◆ **TASK REQUIREMENTS**: Your answer should hold each line of the material that contains the word "from".

☆ ☆ ☆

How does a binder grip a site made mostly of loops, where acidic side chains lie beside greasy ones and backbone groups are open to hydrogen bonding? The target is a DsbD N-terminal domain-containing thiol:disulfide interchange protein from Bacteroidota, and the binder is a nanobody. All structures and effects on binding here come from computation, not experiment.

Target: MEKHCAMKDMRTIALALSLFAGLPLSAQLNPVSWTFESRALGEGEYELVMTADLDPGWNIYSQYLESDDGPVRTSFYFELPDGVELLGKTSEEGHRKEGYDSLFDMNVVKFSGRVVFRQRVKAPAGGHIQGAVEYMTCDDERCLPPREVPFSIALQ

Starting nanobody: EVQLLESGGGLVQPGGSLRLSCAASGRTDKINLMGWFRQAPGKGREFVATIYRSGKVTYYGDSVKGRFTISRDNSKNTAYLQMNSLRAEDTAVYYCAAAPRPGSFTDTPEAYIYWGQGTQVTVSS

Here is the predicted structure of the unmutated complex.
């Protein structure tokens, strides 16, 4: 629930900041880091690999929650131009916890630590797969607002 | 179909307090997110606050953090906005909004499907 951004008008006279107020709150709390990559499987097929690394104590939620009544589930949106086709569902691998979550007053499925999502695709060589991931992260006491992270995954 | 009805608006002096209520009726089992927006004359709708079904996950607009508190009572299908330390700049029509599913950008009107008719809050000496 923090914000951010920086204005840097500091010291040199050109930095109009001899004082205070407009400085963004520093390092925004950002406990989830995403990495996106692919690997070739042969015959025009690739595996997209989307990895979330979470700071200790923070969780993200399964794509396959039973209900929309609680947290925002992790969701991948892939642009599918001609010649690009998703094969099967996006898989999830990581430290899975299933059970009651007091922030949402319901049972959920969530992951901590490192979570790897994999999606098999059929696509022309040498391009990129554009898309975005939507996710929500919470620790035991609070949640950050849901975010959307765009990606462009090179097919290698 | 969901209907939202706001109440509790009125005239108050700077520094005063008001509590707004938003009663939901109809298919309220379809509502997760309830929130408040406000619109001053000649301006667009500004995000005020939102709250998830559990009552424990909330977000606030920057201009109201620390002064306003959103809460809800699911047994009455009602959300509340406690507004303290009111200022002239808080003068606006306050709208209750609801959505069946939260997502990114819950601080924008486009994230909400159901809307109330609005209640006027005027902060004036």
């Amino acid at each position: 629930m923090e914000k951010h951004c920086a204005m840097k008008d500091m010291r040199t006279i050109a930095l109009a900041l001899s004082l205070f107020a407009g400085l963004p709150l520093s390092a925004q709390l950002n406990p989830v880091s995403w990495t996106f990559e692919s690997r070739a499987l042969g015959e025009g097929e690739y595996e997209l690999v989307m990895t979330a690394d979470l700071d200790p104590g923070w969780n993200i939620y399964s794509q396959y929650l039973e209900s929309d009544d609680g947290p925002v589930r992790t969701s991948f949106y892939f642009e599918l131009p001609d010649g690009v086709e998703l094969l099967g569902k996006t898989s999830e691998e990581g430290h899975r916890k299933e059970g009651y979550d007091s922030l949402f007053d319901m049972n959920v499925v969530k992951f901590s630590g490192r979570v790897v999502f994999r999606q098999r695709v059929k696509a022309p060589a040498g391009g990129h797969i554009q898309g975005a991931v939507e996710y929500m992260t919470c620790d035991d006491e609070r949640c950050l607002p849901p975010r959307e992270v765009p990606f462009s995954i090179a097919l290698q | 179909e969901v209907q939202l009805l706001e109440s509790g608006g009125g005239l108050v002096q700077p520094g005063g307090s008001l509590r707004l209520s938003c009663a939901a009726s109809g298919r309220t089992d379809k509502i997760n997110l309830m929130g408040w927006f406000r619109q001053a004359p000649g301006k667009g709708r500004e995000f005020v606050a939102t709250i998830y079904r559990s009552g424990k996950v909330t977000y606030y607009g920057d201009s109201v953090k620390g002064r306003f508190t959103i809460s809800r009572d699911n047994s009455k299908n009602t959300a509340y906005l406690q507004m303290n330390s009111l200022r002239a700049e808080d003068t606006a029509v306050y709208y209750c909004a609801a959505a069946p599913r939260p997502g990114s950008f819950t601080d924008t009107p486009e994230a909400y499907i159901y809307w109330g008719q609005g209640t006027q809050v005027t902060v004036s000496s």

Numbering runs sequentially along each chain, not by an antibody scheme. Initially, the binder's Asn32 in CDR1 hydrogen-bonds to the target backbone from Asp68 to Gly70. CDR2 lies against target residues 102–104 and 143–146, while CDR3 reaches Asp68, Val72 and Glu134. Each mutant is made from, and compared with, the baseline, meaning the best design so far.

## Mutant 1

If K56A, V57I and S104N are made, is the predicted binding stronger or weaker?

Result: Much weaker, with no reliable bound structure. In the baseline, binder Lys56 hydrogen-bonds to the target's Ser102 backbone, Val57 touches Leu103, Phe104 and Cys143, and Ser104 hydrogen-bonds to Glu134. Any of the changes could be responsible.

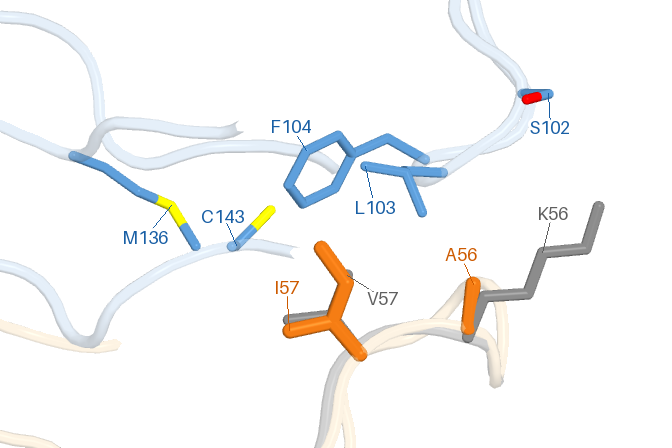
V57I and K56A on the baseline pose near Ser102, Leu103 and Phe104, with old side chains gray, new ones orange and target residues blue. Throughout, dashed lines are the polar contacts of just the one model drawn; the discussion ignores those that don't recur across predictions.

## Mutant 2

☆ ☆ ☆

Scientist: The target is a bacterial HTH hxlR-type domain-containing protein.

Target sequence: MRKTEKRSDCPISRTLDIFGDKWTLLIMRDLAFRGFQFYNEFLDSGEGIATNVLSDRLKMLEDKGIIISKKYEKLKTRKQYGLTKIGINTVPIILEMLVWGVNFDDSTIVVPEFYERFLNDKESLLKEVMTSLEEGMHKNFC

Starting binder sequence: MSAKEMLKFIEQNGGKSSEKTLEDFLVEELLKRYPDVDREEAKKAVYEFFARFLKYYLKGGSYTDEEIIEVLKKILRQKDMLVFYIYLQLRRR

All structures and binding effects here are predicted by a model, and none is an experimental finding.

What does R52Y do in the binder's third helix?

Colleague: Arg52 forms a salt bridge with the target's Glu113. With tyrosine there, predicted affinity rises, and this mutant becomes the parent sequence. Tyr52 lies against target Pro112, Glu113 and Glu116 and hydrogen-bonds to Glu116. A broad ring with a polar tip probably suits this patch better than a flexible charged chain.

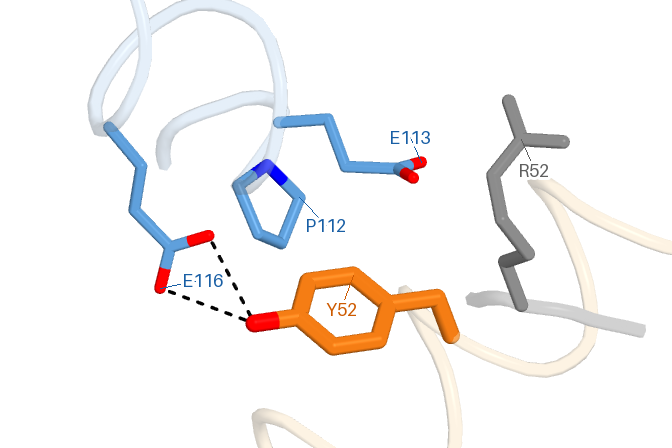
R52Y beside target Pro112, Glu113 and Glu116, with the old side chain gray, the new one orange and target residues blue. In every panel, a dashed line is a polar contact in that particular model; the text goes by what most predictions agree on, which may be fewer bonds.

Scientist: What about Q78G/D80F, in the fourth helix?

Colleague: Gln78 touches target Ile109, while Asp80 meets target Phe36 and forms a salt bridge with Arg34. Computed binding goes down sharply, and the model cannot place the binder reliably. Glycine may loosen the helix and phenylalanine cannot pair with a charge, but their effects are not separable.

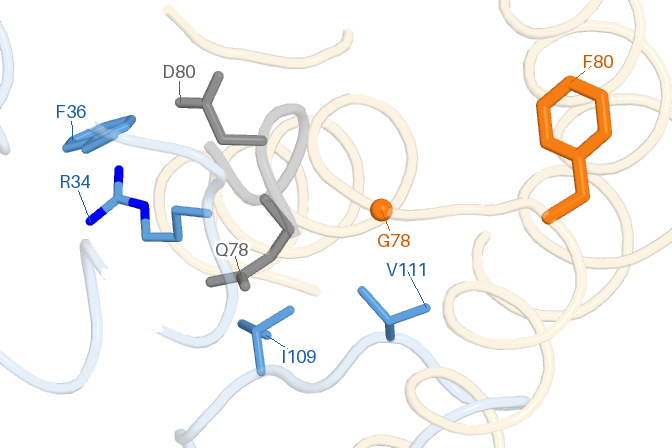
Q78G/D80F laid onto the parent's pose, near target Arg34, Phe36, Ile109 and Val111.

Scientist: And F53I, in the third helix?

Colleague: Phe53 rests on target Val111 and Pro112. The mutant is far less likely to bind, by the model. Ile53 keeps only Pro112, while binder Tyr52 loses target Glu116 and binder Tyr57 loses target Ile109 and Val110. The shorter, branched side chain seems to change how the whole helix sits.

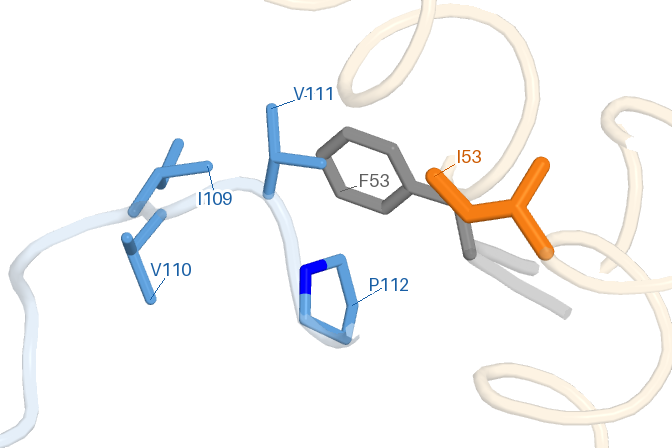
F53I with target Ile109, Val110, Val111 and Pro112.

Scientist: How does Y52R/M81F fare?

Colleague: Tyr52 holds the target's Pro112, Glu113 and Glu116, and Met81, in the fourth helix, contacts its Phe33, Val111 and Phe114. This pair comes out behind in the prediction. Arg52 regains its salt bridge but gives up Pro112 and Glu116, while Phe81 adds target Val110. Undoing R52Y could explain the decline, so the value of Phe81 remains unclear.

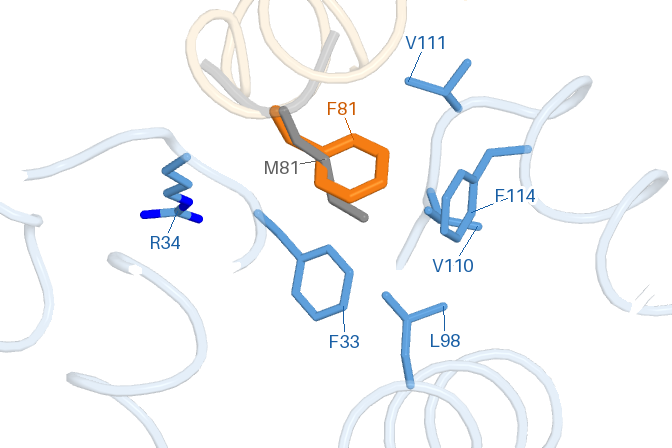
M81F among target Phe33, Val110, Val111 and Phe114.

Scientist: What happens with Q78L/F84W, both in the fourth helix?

☆ ☆ ☆

◆ **RESPONSE**:
How does a binder grip a site made mostly of loops, where acidic side chains lie beside greasy ones and backbone groups are open to hydrogen bonding? The target is a DsbD N-terminal domain-containing thiol:disulfide interchange protein from Bacteroidota, and the binder is a nanobody. All structures and effects on binding here come from computation, not experiment.
Numbering runs sequentially along each chain, not by an antibody scheme. Initially, the binder's Asn32 in CDR1 hydrogen-bonds to the target backbone from Asp68 to Gly70. CDR2 lies against target residues 102–104 and 143–146, while CDR3 reaches Asp68, Val72 and Glu134. Each mutant is made from, and compared with, the baseline, meaning the best design so far.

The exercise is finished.